Data records ▸
--------------------------------------------------
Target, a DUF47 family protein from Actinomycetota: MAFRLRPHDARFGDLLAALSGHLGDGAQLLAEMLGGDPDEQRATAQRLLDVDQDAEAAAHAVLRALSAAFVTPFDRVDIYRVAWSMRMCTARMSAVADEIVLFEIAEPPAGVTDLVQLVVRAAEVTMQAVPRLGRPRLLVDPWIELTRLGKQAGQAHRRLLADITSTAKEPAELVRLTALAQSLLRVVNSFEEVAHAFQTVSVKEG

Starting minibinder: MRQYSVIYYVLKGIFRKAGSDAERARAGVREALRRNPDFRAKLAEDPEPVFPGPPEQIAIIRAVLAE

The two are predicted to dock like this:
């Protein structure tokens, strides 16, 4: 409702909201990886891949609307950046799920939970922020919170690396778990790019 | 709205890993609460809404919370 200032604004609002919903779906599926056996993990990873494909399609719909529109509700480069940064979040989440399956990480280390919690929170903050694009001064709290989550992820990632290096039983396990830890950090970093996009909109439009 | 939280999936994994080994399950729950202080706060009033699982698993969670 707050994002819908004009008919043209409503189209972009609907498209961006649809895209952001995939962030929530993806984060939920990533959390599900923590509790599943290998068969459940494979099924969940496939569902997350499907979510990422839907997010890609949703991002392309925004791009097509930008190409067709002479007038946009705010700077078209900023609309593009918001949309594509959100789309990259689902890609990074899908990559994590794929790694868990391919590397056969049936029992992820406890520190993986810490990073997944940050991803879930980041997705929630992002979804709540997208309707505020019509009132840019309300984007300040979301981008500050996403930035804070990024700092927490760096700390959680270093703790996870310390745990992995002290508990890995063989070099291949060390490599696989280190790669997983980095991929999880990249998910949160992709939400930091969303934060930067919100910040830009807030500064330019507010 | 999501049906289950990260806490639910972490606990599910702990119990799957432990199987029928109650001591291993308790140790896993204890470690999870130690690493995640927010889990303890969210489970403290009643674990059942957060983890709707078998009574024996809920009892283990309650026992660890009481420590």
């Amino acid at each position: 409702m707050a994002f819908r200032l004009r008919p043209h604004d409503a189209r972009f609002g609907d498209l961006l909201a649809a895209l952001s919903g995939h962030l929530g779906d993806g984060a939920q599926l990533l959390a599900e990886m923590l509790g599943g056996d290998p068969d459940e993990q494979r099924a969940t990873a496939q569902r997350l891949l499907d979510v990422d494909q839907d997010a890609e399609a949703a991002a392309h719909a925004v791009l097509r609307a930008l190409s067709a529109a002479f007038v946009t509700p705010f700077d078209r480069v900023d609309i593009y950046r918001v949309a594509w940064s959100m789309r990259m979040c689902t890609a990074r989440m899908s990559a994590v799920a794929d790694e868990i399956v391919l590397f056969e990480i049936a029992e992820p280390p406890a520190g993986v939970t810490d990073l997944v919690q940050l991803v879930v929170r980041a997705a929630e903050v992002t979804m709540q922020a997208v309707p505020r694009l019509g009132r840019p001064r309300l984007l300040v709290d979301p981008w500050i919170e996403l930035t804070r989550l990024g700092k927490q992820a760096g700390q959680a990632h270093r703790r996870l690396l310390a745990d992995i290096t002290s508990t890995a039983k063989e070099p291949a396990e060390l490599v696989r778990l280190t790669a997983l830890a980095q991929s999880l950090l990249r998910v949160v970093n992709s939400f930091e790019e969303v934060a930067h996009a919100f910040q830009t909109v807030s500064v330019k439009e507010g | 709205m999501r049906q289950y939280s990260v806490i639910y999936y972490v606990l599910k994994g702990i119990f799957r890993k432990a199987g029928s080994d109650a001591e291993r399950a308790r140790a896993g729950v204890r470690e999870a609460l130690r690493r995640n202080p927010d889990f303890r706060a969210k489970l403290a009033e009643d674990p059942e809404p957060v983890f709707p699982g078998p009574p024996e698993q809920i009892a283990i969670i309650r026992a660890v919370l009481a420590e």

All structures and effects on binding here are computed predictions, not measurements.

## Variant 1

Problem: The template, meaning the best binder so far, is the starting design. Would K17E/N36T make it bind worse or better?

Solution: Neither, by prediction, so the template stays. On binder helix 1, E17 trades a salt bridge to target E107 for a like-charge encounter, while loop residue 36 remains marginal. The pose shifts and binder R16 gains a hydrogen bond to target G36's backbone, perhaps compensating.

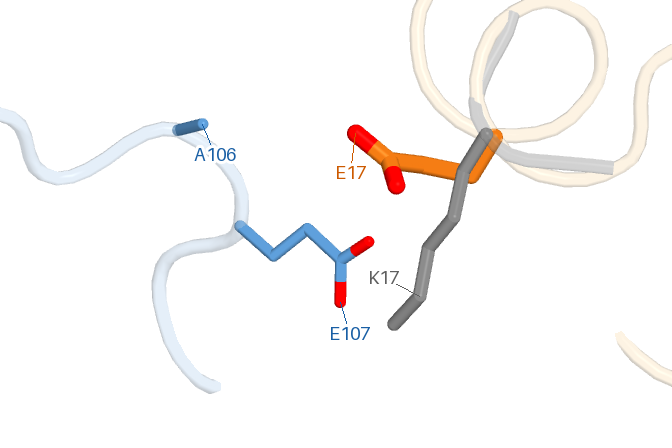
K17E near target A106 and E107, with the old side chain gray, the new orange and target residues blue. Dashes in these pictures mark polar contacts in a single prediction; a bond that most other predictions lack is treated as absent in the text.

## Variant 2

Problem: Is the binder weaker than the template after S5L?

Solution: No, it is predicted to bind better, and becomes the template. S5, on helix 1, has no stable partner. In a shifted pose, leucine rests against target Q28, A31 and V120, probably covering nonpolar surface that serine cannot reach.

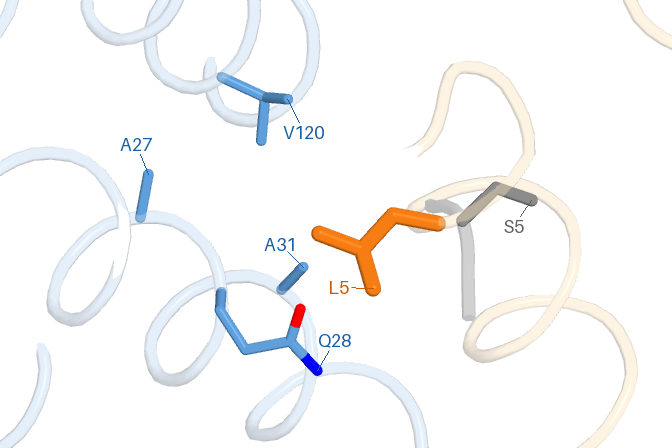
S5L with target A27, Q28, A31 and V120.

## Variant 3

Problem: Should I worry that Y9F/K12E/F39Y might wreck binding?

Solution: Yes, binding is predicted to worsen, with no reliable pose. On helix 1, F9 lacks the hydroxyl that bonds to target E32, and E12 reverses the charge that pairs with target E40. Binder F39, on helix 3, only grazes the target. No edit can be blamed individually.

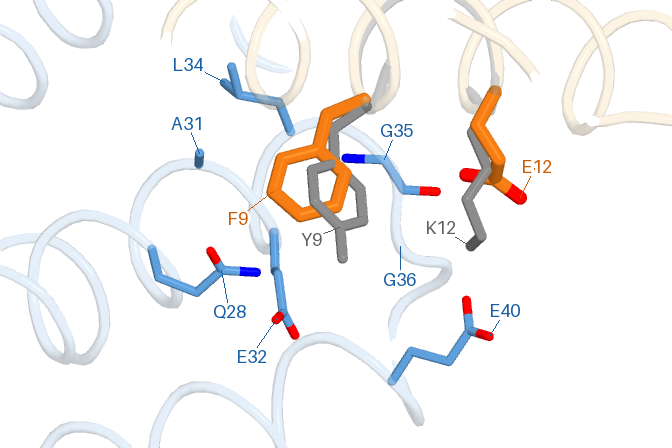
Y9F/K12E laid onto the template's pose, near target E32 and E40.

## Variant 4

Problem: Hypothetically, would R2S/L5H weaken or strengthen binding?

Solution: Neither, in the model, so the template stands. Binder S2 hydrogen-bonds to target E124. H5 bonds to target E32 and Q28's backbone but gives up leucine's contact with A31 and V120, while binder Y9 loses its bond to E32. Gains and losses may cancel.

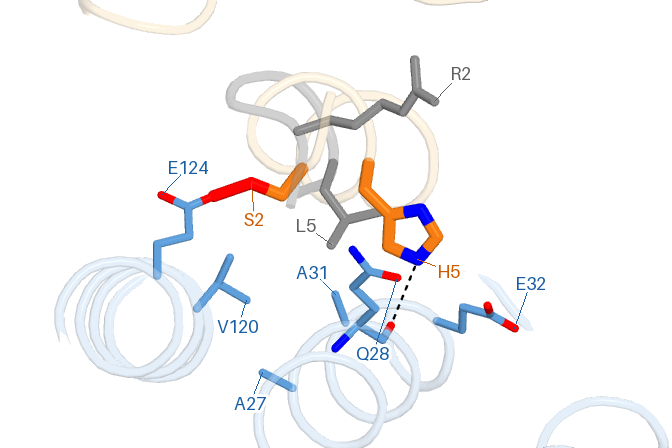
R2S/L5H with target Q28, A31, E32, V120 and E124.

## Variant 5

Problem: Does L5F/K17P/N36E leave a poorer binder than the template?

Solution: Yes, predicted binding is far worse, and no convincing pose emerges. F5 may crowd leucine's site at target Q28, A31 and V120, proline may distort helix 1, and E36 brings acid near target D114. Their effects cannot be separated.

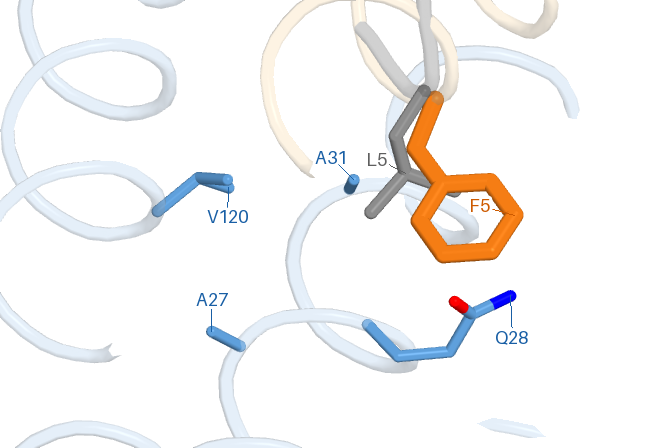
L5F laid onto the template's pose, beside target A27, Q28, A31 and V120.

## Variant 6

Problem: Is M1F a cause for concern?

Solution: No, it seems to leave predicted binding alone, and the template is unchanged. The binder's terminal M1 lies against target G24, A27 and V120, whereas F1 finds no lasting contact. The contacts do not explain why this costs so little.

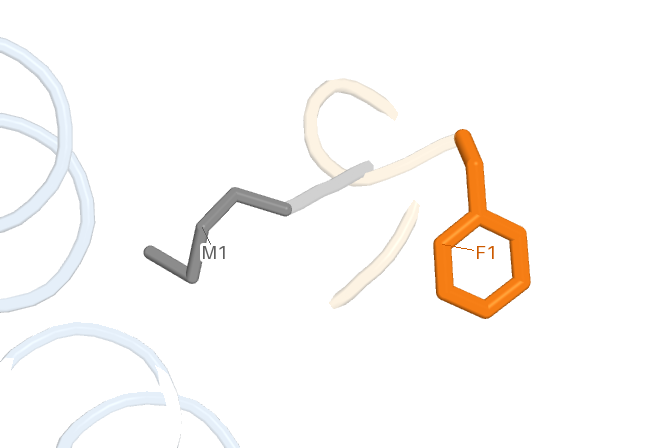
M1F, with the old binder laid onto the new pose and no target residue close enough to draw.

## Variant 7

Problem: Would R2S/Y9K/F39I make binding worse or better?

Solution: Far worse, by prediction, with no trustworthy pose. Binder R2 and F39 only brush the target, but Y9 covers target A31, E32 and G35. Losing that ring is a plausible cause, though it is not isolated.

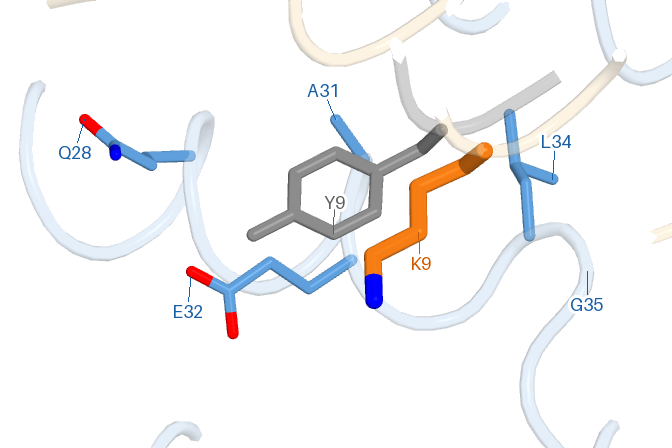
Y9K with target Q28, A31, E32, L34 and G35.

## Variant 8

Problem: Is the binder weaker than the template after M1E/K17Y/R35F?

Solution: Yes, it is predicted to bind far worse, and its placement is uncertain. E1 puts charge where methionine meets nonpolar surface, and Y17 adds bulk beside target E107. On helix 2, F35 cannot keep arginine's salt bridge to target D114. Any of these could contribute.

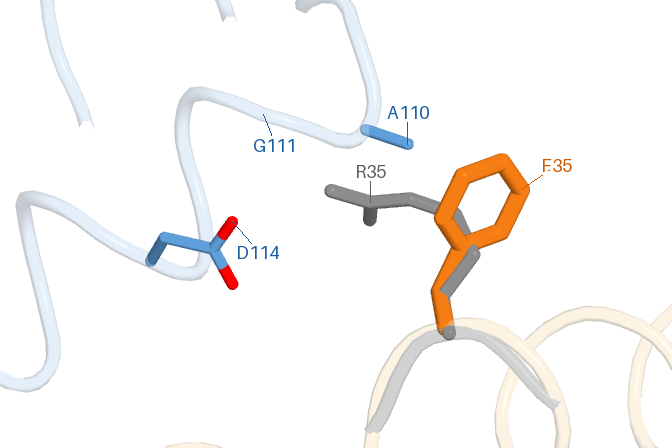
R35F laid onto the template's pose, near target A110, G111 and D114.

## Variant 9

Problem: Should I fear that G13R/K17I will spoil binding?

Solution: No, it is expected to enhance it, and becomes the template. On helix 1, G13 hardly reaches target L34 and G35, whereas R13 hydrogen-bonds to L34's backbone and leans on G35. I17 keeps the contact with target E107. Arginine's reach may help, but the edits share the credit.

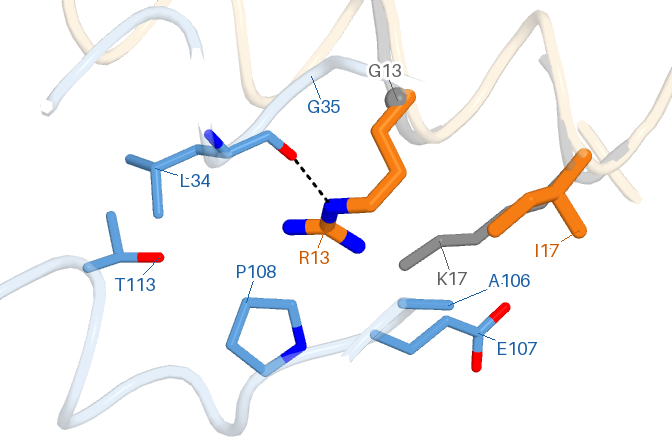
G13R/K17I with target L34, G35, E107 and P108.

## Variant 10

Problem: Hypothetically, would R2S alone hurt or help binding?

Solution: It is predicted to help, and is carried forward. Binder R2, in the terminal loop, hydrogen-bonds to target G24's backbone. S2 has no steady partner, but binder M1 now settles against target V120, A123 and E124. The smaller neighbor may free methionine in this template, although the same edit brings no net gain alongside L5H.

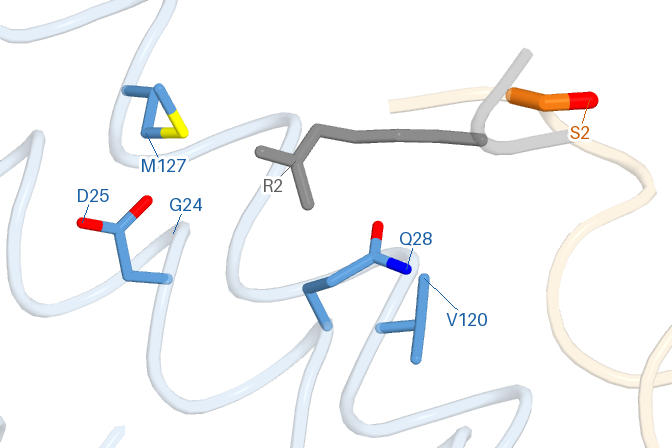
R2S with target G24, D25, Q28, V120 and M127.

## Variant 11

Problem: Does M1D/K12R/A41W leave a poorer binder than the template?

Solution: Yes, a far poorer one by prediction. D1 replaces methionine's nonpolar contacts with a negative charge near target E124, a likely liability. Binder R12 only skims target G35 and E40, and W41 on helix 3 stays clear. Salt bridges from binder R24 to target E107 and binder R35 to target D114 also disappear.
--------------------------------------------------
About this task ▸ Gather each line in the data that holds the string "partner".

Written response ▸
Solution: No, it is predicted to bind better, and becomes the template. S5, on helix 1, has no stable partner. In a shifted pose, leucine rests against target Q28, A31 and V120, probably covering nonpolar surface that serine cannot reach.
Solution: It is predicted to help, and is carried forward. Binder R2, in the terminal loop, hydrogen-bonds to target G24's backbone. S2 has no steady partner, but binder M1 now settles against target V120, A123 and E124. The smaller neighbor may free methionine in this template, although the same edit brings no net gain alongside L5H.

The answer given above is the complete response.